Your answer should consist of each line below that contains the string "polar".
- - -
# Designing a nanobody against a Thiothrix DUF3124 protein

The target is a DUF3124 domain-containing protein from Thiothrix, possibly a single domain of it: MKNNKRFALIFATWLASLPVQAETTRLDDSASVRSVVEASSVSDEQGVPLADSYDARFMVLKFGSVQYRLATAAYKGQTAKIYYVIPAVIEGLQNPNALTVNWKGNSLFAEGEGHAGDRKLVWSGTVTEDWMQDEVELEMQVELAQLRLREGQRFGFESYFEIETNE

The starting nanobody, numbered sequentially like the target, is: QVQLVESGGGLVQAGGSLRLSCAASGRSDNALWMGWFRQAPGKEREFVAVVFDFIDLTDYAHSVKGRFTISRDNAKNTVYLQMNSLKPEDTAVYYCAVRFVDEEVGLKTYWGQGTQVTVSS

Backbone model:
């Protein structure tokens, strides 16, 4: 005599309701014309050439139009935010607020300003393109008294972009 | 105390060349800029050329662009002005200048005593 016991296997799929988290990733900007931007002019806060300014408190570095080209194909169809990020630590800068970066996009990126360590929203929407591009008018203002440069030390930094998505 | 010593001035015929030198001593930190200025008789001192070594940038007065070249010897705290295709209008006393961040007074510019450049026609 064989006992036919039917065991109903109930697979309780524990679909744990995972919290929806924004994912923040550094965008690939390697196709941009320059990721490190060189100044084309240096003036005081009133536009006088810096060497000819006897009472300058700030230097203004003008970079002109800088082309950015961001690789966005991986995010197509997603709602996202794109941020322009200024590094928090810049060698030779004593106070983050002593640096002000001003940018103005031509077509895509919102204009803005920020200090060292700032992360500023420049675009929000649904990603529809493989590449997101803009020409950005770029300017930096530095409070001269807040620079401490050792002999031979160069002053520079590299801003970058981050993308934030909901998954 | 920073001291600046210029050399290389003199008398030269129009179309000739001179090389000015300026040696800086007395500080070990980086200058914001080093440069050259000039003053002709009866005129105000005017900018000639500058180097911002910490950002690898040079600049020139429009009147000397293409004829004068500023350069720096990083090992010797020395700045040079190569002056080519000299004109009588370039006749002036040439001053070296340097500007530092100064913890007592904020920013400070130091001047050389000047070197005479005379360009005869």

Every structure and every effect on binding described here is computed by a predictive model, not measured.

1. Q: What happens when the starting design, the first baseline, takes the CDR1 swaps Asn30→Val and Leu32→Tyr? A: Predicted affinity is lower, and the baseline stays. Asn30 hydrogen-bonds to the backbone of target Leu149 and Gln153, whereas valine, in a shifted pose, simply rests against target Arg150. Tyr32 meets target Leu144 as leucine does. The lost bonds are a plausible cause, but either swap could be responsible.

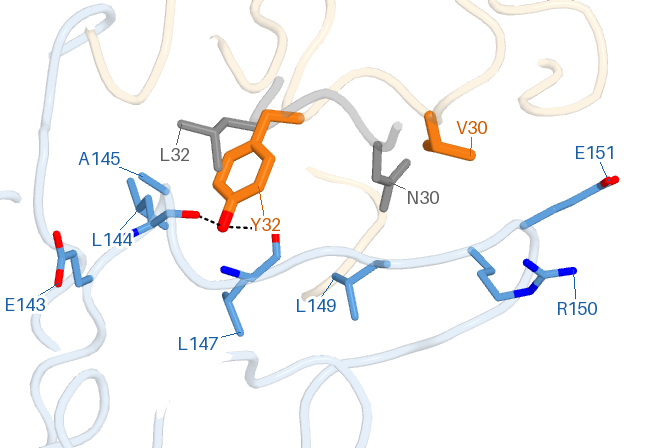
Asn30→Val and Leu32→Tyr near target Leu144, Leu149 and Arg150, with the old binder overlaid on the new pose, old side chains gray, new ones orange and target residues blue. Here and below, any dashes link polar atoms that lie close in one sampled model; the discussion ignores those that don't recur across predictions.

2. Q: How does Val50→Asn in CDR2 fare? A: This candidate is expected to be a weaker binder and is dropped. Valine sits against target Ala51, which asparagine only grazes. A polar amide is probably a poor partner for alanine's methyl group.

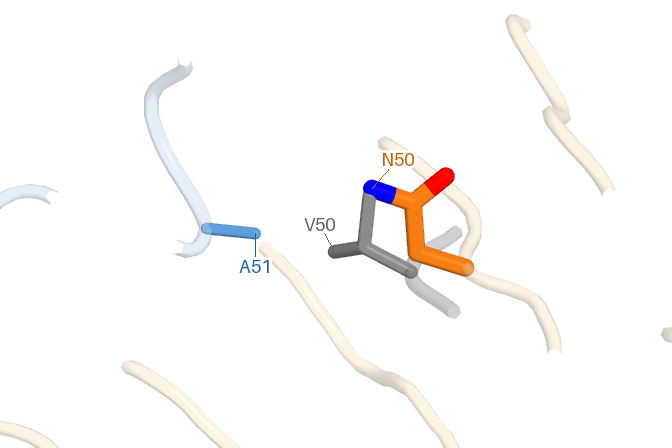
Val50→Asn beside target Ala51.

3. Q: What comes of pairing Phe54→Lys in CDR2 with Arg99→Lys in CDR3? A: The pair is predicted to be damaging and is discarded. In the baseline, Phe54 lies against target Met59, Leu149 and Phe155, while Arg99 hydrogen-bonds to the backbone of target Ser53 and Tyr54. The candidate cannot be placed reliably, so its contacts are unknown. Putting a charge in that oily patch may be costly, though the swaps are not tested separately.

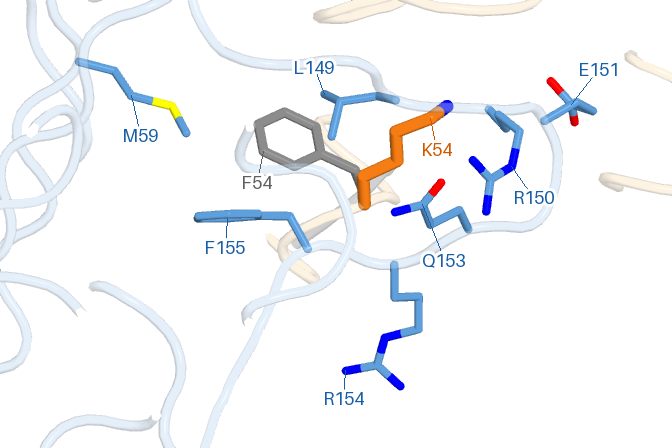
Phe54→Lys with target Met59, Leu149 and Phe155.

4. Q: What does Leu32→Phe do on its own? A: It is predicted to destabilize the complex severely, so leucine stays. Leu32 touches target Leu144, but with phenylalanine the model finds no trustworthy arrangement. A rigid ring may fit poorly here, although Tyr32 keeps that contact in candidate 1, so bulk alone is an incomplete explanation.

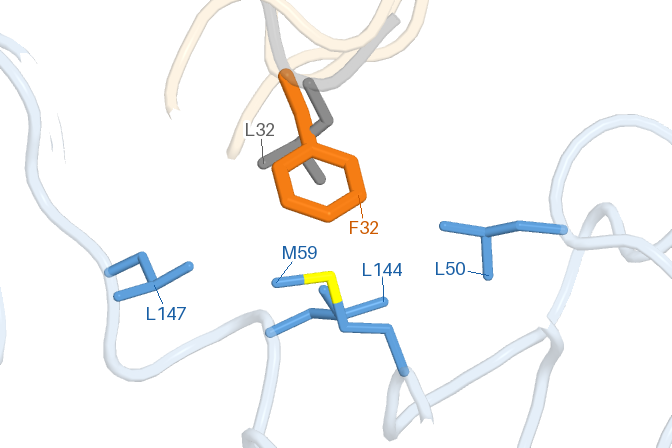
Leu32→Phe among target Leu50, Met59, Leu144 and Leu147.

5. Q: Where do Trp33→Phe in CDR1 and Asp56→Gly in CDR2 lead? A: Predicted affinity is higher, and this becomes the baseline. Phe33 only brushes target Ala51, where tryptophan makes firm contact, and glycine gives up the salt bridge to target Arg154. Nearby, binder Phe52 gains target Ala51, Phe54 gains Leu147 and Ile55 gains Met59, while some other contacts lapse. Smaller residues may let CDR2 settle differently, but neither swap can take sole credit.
- - -
• [RESPONSE TO THIS EXERCISE]:
Asn30→Val and Leu32→Tyr near target Leu144, Leu149 and Arg150, with the old binder overlaid on the new pose, old side chains gray, new ones orange and target residues blue. Here and below, any dashes link polar atoms that lie close in one sampled model; the discussion ignores those that don't recur across predictions.
2. Q: How does Val50→Asn in CDR2 fare? A: This candidate is expected to be a weaker binder and is dropped. Valine sits against target Ala51, which asparagine only grazes. A polar amide is probably a poor partner for alanine's methyl group.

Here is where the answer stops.